CCP Tightens Control to Save Face
“Those Chinese who have the means to flee, most of them have already left after the CCP abandoned the COVID-19 controls,“ Mr. Yang, a Chinese expatriate in Thailand, told The Epoch Times. ”There are still more people leaving now because they needed time to take care of families, children, real estate, and businesses in China, so they are leaving slowly.”He said the communist regime is trying to suppress that because too many Chinese people are fleeing now.
“Many Chinese people haven’t been interviewed by the CCP’s national security,” he said. “They haven’t attracted the attention of the CCP, or were not its focus, so they were able to leave. Those people who have been interviewed by the national security are restricted from leaving China, so they have to find ways to leave the country illegally.”
Mr. Wei, who just came to the United States last year, told The Epoch Times, “I learned from many people that the exit control at many ports in China is currently being tightened.”
Li Beixing, who traveled to the United States last year, said, “The CCP’s customs staff asked me to take out everything from my bag, and then they took my cellphone to check my communication records. They interrogated me for at least two hours, asking every question they could think of.”
While anyone in mainland China used to be able to apply for a passport, that no longer seems to be the case, Liang Shaohua, a lawyer and former chief compliance officer of a mainland asset management company, told The Epoch Times. Meanwhile, those who have a passport are not allowed to renew it.
A post on Chinese social media has sparked wide attention in recent days. It shows that Lianjiang County in Fujian Province was holding a meeting “to crack down on smuggling to the United States and the control of key personnel involved in fraud,” to focus on the “run” movement in the county.
Mr.
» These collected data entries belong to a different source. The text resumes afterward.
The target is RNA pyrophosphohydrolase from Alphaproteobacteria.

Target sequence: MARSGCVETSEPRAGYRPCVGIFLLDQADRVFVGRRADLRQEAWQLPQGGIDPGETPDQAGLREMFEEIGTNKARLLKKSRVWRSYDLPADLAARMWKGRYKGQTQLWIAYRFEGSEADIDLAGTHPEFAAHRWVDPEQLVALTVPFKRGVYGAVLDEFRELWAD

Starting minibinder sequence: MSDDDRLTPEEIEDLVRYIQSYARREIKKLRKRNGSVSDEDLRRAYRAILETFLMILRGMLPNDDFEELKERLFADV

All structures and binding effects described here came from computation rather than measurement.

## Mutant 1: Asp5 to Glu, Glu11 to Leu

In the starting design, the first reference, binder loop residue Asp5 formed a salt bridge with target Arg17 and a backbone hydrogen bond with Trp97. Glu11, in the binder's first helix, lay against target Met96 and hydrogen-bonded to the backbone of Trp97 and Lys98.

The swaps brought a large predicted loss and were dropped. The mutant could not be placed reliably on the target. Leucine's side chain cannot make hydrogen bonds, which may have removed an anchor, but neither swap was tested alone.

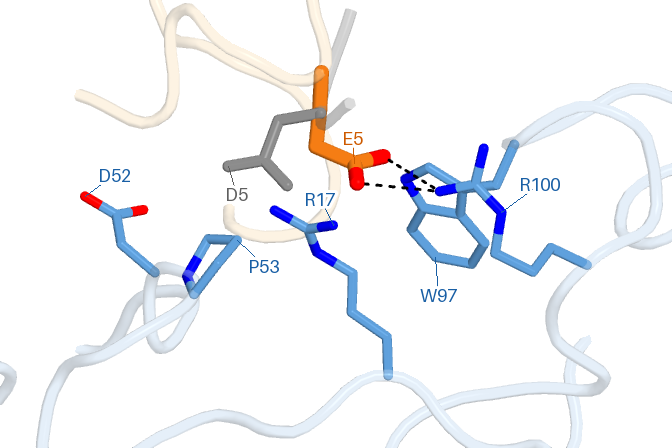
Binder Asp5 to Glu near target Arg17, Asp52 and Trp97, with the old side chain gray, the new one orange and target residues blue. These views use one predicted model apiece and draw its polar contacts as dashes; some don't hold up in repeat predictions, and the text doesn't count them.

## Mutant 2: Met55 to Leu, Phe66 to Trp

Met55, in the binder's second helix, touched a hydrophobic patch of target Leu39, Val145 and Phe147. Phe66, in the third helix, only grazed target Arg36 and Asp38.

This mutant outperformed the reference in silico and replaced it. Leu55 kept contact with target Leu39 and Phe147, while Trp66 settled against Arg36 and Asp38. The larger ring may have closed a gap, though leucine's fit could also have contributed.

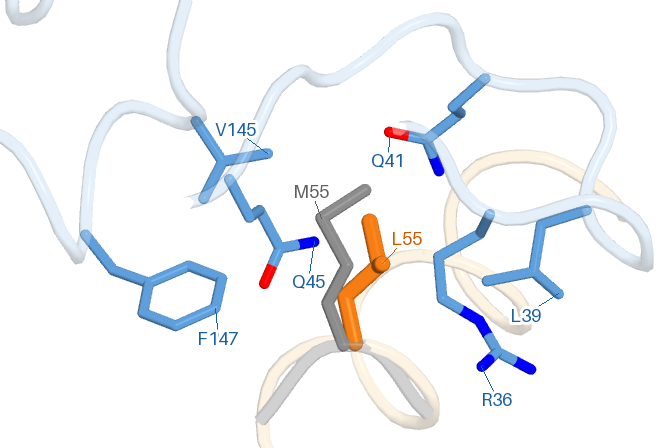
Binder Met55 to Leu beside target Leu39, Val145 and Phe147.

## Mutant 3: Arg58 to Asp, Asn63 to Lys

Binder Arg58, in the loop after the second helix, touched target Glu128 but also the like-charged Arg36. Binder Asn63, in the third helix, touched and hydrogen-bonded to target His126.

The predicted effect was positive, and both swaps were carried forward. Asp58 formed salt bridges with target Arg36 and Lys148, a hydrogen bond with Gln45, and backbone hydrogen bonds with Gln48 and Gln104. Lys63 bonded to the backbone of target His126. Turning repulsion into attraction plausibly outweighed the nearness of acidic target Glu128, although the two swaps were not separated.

Wu from Fujian told The Epoch Times that what happened in Lianjiang is true.
“If someone is caught there, they will be fined into bankruptcy,” he said.
Mr. Wu said that Lianjiang County is the hometown of overseas Chinese and is a place known for smuggling people out of the country. After three years of COVID-19 lockdowns and strict controls, a large number of people have begun to flee again, and many people are being smuggled out to other countries, with most fleeing to the United States.
“Why [does the CCP] need to crack down on it? People are all gone, there is no one here anymore, and it sounds bad in the international community,” Mr. Wu said.
Mr. Li in Lianjiang also confirmed the county’s supression notice, saying that it’s been particularly strict recently.
“It is because the CCP is afraid of losing face, so the higher-ups are suppressing local officials,” he told The Epoch Times.
International human rights group Safeguard Defenders published a report last May that the CCP “is increasingly resorting to exit bans to punish human rights defenders (HRD) and their families, hold people hostage to force targets overseas to come back to China (a practice called persuade to return, a form of transnational repression), control ethnic-religious groups, engage in hostage diplomacy and intimidate foreign journalists.”
The CCP’s exit ban and other actions are “illegitimate” and violate the Universal Declaration of Human Rights’ principle of freedom of movement, the report stated.